» DATA FOR THE TASK:
........

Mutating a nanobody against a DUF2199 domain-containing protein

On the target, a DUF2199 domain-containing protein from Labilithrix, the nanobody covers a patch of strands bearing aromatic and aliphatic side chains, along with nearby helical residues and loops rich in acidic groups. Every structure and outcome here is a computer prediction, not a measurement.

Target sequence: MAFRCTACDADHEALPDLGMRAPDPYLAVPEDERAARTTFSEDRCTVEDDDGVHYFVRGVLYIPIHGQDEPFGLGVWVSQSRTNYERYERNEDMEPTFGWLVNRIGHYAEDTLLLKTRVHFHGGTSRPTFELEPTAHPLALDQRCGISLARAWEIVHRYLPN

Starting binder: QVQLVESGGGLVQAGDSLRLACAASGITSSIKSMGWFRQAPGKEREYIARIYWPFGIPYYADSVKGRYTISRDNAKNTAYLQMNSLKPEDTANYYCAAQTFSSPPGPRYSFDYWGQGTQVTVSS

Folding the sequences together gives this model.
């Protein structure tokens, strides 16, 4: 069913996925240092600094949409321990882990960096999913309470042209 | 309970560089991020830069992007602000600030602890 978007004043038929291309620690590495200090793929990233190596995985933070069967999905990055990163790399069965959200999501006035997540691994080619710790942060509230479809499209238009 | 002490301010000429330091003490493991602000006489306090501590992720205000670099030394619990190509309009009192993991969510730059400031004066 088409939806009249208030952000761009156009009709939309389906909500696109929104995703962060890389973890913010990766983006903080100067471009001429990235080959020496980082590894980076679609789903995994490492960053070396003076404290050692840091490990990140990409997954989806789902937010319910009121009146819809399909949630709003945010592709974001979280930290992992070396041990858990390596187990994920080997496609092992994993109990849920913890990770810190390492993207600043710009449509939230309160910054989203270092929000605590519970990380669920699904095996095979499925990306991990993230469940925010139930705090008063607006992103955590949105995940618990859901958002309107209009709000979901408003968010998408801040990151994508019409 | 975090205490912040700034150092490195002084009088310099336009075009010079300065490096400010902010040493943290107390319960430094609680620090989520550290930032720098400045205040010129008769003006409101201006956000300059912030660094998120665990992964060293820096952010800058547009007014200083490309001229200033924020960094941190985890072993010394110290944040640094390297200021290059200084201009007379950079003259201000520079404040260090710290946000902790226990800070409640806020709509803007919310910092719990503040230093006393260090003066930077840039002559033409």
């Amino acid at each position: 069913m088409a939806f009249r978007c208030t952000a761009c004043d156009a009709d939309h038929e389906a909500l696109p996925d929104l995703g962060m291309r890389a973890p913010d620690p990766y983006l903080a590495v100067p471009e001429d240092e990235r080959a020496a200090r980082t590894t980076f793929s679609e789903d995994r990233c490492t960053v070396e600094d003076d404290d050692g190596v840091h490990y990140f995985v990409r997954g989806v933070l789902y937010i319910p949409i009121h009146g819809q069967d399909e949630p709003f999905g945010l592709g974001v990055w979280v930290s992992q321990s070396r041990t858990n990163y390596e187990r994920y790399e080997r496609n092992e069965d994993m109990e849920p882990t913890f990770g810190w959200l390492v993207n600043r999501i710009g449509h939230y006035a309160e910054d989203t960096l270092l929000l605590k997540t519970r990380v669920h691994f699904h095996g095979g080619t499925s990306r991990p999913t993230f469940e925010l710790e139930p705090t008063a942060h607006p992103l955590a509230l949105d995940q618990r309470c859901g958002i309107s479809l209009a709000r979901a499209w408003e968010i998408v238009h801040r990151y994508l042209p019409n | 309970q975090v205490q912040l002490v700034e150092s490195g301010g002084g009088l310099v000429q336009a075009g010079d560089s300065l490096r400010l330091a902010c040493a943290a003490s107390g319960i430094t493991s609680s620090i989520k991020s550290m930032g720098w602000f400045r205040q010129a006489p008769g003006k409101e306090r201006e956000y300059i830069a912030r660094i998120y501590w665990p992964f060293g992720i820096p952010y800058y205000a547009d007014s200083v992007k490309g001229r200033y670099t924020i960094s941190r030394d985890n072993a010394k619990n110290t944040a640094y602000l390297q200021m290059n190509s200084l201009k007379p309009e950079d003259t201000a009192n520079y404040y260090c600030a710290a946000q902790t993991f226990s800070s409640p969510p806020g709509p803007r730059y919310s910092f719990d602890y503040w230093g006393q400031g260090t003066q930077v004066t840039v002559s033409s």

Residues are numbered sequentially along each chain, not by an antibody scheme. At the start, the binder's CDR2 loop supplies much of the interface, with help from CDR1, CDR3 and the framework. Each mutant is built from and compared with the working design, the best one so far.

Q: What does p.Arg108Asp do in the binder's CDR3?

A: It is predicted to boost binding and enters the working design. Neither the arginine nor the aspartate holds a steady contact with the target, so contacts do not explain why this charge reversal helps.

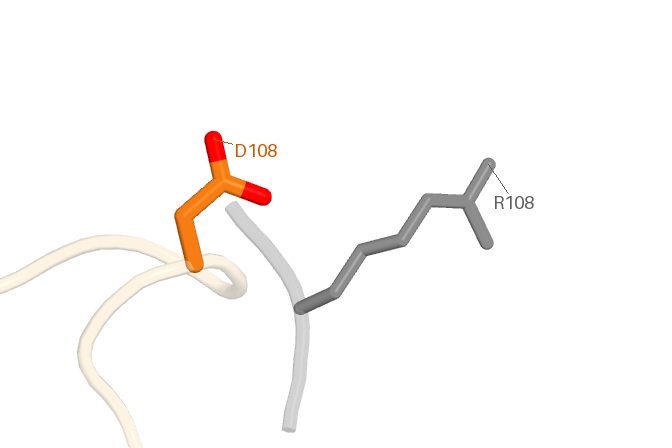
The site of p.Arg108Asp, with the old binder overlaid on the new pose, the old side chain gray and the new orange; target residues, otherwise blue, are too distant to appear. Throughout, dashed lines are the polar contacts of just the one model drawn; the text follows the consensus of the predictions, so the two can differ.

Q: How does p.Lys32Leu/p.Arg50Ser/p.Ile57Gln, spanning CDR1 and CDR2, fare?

........

» DIRECTIONS: Output, unchanged, the lines of the listing above from the first one through the one holding "Folding the sequences". Leave out every line after it.

» ANSWER TO THE PROBLEM:
Mutating a nanobody against a DUF2199 domain-containing protein

On the target, a DUF2199 domain-containing protein from Labilithrix, the nanobody covers a patch of strands bearing aromatic and aliphatic side chains, along with nearby helical residues and loops rich in acidic groups. Every structure and outcome here is a computer prediction, not a measurement.

Target sequence: MAFRCTACDADHEALPDLGMRAPDPYLAVPEDERAARTTFSEDRCTVEDDDGVHYFVRGVLYIPIHGQDEPFGLGVWVSQSRTNYERYERNEDMEPTFGWLVNRIGHYAEDTLLLKTRVHFHGGTSRPTFELEPTAHPLALDQRCGISLARAWEIVHRYLPN

Starting binder: QVQLVESGGGLVQAGDSLRLACAASGITSSIKSMGWFRQAPGKEREYIARIYWPFGIPYYADSVKGRYTISRDNAKNTAYLQMNSLKPEDTANYYCAAQTFSSPPGPRYSFDYWGQGTQVTVSS

Folding the sequences together gives this model.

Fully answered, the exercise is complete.